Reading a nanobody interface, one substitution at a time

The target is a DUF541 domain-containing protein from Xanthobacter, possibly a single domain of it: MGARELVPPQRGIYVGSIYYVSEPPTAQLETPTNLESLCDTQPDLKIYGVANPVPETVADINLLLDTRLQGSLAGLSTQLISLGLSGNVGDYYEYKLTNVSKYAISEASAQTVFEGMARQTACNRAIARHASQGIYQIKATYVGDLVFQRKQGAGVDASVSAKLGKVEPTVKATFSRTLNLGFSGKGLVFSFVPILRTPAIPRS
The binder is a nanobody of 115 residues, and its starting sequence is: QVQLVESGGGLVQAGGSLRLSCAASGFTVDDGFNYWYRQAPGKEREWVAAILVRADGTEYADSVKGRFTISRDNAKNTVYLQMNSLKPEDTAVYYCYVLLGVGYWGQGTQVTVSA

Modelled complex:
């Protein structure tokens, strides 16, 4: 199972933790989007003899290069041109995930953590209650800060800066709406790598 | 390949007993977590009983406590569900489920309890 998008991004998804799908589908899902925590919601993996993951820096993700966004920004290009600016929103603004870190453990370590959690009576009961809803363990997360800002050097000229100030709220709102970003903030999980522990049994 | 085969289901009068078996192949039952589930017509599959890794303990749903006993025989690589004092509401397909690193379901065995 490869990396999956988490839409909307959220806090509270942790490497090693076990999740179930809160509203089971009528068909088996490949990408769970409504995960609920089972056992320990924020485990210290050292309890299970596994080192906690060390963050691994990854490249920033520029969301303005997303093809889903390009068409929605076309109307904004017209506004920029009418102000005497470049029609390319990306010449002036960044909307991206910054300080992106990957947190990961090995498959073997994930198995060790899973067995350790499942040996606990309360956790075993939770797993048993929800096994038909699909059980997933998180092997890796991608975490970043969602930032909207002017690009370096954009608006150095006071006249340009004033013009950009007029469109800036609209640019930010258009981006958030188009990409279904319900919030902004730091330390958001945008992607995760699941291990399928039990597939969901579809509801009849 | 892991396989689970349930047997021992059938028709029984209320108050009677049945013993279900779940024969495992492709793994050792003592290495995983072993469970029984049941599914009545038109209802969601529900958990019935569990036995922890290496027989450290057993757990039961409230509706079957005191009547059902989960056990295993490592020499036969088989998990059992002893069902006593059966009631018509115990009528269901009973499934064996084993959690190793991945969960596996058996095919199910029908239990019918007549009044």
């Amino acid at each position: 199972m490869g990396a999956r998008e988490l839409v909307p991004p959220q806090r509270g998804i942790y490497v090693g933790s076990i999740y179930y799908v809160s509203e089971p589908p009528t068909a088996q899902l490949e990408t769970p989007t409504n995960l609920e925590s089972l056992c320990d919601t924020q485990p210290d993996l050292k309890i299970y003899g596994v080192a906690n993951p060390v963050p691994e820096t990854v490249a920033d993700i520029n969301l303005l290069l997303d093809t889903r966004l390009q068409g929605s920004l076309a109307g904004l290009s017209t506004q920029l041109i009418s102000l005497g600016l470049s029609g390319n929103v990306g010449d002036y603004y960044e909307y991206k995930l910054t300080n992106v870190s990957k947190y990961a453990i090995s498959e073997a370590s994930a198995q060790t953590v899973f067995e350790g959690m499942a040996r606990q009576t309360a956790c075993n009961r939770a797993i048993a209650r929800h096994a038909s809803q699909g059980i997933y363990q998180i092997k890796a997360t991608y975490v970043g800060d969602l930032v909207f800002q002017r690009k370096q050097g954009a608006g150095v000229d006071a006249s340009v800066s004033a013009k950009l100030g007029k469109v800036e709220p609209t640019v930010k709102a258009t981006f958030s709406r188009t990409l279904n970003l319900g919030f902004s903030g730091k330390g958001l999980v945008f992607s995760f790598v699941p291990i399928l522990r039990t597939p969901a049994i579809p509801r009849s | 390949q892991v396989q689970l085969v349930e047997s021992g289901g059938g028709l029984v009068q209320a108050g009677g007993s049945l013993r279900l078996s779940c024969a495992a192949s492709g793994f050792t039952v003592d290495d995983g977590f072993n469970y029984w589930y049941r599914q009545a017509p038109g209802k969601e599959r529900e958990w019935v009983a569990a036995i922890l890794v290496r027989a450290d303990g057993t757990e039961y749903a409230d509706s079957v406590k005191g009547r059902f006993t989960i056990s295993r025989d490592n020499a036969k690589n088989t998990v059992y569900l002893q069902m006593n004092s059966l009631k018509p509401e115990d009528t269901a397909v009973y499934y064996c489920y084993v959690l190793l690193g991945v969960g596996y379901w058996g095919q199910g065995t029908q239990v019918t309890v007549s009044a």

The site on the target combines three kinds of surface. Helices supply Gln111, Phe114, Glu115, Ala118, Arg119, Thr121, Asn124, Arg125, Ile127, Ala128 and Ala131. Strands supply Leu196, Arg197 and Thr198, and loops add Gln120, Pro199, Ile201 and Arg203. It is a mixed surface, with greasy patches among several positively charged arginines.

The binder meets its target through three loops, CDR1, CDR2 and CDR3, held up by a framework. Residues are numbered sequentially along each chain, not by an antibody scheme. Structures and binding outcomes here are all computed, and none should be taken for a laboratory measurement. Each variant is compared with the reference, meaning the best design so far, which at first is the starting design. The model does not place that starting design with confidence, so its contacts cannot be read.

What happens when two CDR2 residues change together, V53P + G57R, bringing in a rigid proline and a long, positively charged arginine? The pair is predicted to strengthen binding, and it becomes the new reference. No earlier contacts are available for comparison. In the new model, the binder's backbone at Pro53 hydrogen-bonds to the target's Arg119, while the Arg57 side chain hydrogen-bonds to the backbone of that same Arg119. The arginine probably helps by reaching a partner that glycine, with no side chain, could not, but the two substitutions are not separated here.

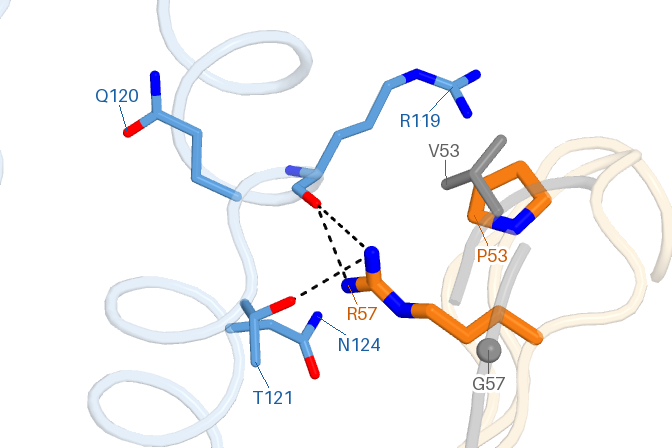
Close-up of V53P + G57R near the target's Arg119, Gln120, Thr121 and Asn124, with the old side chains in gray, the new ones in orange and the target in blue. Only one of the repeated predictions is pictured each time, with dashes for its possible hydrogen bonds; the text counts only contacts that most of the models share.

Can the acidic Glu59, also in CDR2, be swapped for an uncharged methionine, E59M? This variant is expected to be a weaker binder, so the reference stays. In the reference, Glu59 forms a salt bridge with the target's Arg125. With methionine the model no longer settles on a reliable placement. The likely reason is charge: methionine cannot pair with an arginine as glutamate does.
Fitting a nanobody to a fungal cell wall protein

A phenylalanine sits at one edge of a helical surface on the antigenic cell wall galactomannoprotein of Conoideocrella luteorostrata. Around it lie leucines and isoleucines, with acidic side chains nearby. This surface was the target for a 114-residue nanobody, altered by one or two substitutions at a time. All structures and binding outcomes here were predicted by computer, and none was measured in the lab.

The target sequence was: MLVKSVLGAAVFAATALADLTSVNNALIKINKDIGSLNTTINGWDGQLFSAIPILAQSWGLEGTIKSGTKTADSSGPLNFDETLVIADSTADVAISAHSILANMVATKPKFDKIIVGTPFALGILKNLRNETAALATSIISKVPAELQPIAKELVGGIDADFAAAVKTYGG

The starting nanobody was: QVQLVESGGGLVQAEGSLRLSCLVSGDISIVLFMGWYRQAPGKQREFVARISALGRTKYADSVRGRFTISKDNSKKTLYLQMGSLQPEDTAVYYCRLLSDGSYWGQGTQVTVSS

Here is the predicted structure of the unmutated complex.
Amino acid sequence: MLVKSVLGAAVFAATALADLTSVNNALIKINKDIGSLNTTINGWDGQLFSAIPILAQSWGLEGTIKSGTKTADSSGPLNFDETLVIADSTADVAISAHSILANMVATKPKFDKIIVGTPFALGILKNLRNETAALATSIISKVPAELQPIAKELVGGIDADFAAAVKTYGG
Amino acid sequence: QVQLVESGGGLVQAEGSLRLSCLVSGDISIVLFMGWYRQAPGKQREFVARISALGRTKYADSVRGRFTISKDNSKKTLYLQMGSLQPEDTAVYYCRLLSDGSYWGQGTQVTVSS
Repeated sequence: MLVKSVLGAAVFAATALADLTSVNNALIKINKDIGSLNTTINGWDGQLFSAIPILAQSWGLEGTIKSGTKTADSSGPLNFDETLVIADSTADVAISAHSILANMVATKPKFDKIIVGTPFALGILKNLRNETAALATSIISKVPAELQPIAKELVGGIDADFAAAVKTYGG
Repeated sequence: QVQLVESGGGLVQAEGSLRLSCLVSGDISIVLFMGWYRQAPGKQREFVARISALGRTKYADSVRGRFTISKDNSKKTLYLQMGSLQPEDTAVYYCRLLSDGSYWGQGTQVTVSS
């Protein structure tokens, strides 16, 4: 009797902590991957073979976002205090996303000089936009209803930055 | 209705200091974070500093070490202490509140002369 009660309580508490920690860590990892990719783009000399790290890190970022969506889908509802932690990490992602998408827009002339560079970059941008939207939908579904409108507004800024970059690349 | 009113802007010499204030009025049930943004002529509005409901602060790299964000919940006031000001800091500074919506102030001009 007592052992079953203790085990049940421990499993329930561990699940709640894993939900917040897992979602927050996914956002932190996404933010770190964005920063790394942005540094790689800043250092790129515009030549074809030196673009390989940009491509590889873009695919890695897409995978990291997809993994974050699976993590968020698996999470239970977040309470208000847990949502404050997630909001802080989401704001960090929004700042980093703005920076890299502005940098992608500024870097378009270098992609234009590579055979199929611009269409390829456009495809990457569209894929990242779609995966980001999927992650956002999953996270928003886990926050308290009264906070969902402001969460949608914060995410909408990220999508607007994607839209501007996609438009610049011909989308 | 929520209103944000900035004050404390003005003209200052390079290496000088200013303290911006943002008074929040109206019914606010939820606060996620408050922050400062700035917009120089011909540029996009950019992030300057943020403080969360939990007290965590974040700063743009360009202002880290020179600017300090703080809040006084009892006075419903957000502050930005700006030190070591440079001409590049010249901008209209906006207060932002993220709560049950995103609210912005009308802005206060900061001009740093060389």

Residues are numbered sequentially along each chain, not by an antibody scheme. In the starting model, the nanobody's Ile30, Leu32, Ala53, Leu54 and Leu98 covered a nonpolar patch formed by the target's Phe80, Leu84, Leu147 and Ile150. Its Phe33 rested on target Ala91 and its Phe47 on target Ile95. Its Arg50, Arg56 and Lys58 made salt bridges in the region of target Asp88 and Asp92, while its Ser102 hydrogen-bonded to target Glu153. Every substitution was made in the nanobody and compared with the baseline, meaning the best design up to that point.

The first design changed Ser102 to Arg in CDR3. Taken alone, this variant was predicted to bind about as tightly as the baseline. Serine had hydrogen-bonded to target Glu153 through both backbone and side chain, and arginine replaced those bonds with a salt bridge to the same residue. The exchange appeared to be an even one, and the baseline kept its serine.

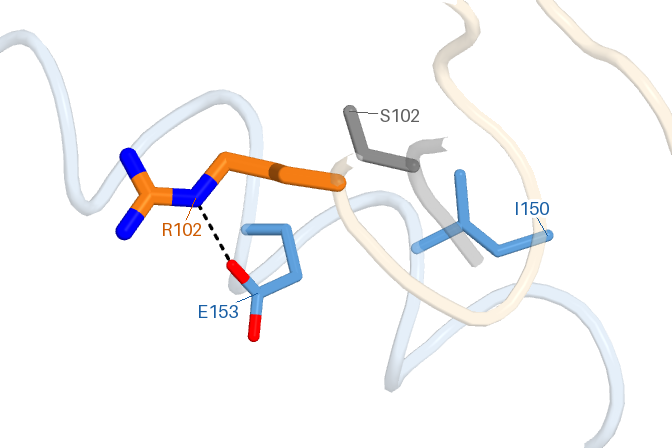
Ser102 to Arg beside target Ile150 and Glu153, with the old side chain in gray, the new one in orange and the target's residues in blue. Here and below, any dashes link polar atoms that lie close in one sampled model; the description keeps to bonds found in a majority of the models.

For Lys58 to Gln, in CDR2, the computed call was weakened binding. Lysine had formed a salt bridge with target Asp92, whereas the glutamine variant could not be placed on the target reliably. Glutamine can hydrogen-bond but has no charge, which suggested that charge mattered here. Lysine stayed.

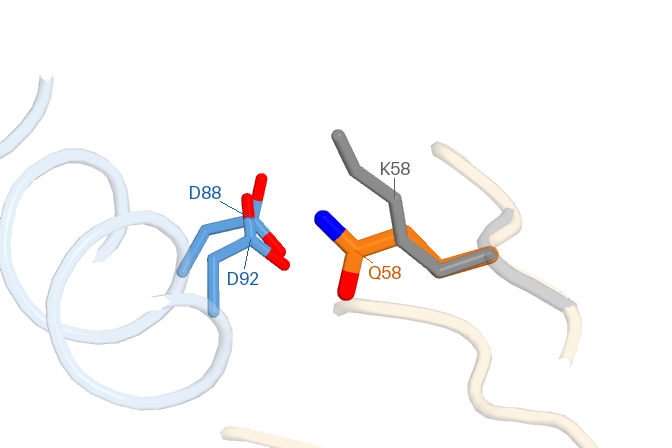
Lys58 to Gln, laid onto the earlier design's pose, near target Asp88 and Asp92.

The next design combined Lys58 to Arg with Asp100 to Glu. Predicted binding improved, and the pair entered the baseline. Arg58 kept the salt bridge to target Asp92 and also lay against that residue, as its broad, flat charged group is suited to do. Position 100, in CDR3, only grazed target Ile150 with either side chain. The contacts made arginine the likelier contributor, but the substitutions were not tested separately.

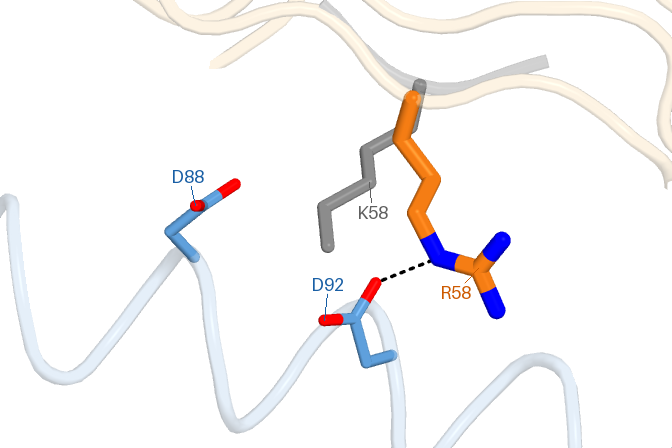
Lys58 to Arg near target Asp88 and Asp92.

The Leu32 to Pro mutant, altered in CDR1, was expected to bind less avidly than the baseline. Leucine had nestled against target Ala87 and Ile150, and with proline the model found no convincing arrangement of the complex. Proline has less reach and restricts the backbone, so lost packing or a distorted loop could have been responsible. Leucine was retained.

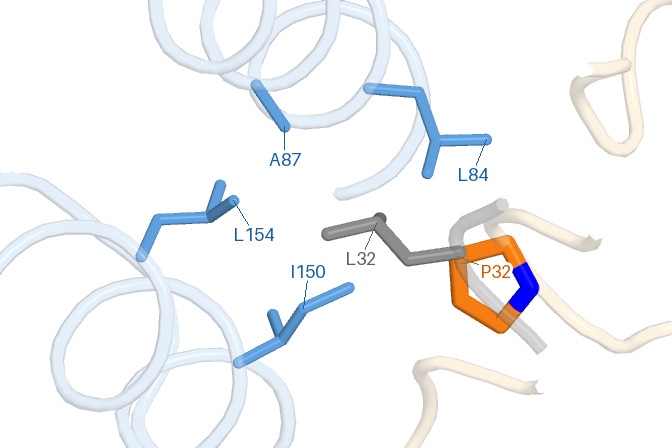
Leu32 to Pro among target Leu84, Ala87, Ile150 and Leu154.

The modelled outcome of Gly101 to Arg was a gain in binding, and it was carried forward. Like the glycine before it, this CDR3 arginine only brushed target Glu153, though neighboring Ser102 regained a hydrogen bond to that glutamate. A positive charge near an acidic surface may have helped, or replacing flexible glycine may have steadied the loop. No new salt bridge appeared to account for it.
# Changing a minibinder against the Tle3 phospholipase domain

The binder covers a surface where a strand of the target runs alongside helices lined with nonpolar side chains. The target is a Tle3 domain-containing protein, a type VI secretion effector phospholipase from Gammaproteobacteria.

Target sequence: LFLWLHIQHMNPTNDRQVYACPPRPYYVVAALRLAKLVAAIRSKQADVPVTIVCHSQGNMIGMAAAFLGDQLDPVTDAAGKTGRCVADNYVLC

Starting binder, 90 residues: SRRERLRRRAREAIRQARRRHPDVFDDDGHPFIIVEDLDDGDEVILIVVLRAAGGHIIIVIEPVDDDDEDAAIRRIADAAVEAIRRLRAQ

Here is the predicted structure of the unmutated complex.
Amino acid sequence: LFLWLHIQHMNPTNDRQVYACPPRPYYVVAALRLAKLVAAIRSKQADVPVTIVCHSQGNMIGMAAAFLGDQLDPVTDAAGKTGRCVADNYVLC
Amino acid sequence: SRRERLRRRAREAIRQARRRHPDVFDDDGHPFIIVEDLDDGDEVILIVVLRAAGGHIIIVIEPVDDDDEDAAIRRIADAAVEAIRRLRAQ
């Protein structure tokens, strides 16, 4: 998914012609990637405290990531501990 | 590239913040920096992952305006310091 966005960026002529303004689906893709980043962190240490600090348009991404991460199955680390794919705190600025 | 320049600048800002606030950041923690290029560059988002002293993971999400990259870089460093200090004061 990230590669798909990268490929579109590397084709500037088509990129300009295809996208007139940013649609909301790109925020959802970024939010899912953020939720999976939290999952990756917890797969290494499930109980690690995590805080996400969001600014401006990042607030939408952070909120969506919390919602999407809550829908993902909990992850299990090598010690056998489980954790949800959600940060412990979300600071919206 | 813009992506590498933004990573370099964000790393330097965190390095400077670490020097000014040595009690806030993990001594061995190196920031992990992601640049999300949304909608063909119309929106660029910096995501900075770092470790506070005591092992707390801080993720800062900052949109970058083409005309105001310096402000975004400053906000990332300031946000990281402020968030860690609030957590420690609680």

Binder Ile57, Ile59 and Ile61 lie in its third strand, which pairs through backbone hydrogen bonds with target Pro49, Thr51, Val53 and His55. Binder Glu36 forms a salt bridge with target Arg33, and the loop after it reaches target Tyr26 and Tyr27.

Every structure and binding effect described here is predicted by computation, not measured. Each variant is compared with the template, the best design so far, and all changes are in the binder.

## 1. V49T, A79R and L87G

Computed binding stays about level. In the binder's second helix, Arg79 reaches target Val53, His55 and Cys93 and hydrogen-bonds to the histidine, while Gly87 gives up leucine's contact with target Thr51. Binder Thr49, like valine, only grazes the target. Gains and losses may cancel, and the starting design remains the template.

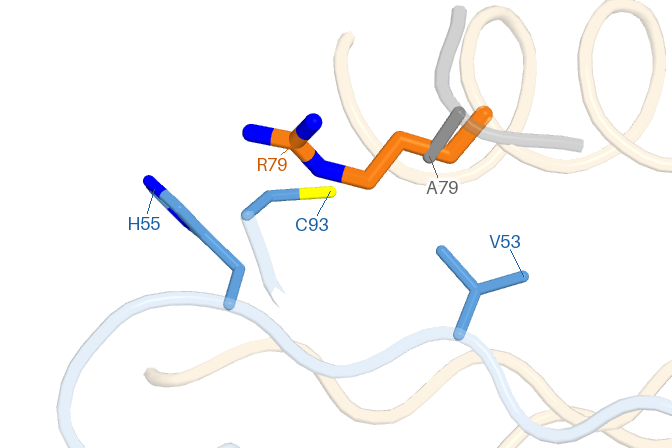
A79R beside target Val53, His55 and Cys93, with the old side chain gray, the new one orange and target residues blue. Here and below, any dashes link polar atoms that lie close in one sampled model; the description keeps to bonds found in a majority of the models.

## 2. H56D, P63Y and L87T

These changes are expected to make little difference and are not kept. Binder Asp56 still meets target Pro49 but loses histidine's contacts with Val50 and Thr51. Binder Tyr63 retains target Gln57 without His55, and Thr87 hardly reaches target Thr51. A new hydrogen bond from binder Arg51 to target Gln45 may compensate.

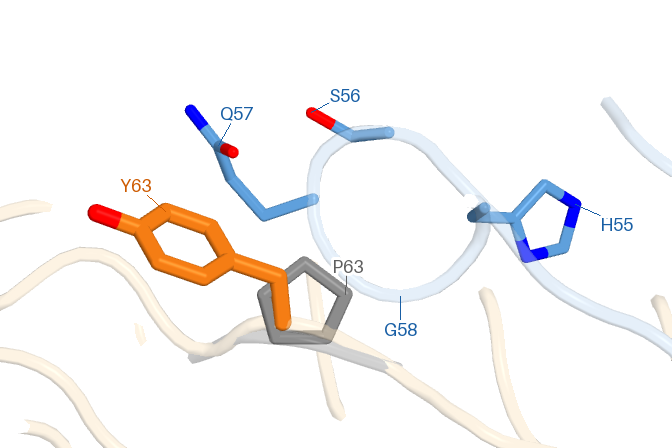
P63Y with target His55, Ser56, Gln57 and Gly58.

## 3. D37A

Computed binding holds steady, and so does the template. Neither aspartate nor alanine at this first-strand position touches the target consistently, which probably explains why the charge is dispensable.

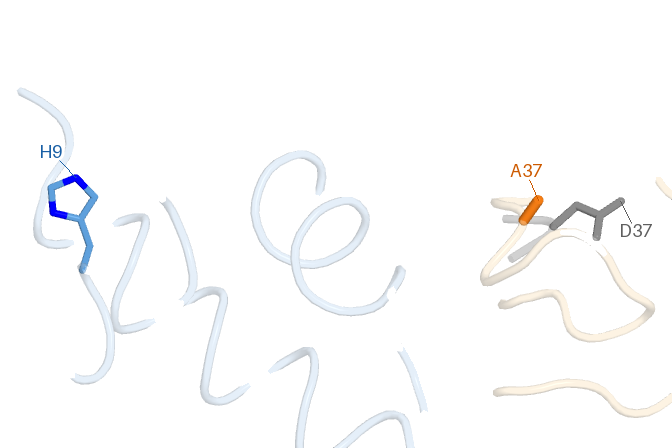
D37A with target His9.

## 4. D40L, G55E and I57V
****
> [About this exercise]: Only the lines between the one with "The first design" and the one with "Lys58 to Gln, laid", those two included, get copied from the material above. Keep it exact and free of pictures.

> [Response]:
The first design changed Ser102 to Arg in CDR3. Taken alone, this variant was predicted to bind about as tightly as the baseline. Serine had hydrogen-bonded to target Glu153 through both backbone and side chain, and arginine replaced those bonds with a salt bridge to the same residue. The exchange appeared to be an even one, and the baseline kept its serine.

Ser102 to Arg beside target Ile150 and Glu153, with the old side chain in gray, the new one in orange and the target's residues in blue. Here and below, any dashes link polar atoms that lie close in one sampled model; the description keeps to bonds found in a majority of the models.

For Lys58 to Gln, in CDR2, the computed call was weakened binding. Lysine had formed a salt bridge with target Asp92, whereas the glutamine variant could not be placed on the target reliably. Glutamine can hydrogen-bond but has no charge, which suggested that charge mattered here. Lysine stayed.

Lys58 to Gln, laid onto the earlier design's pose, near target Asp88 and Asp92.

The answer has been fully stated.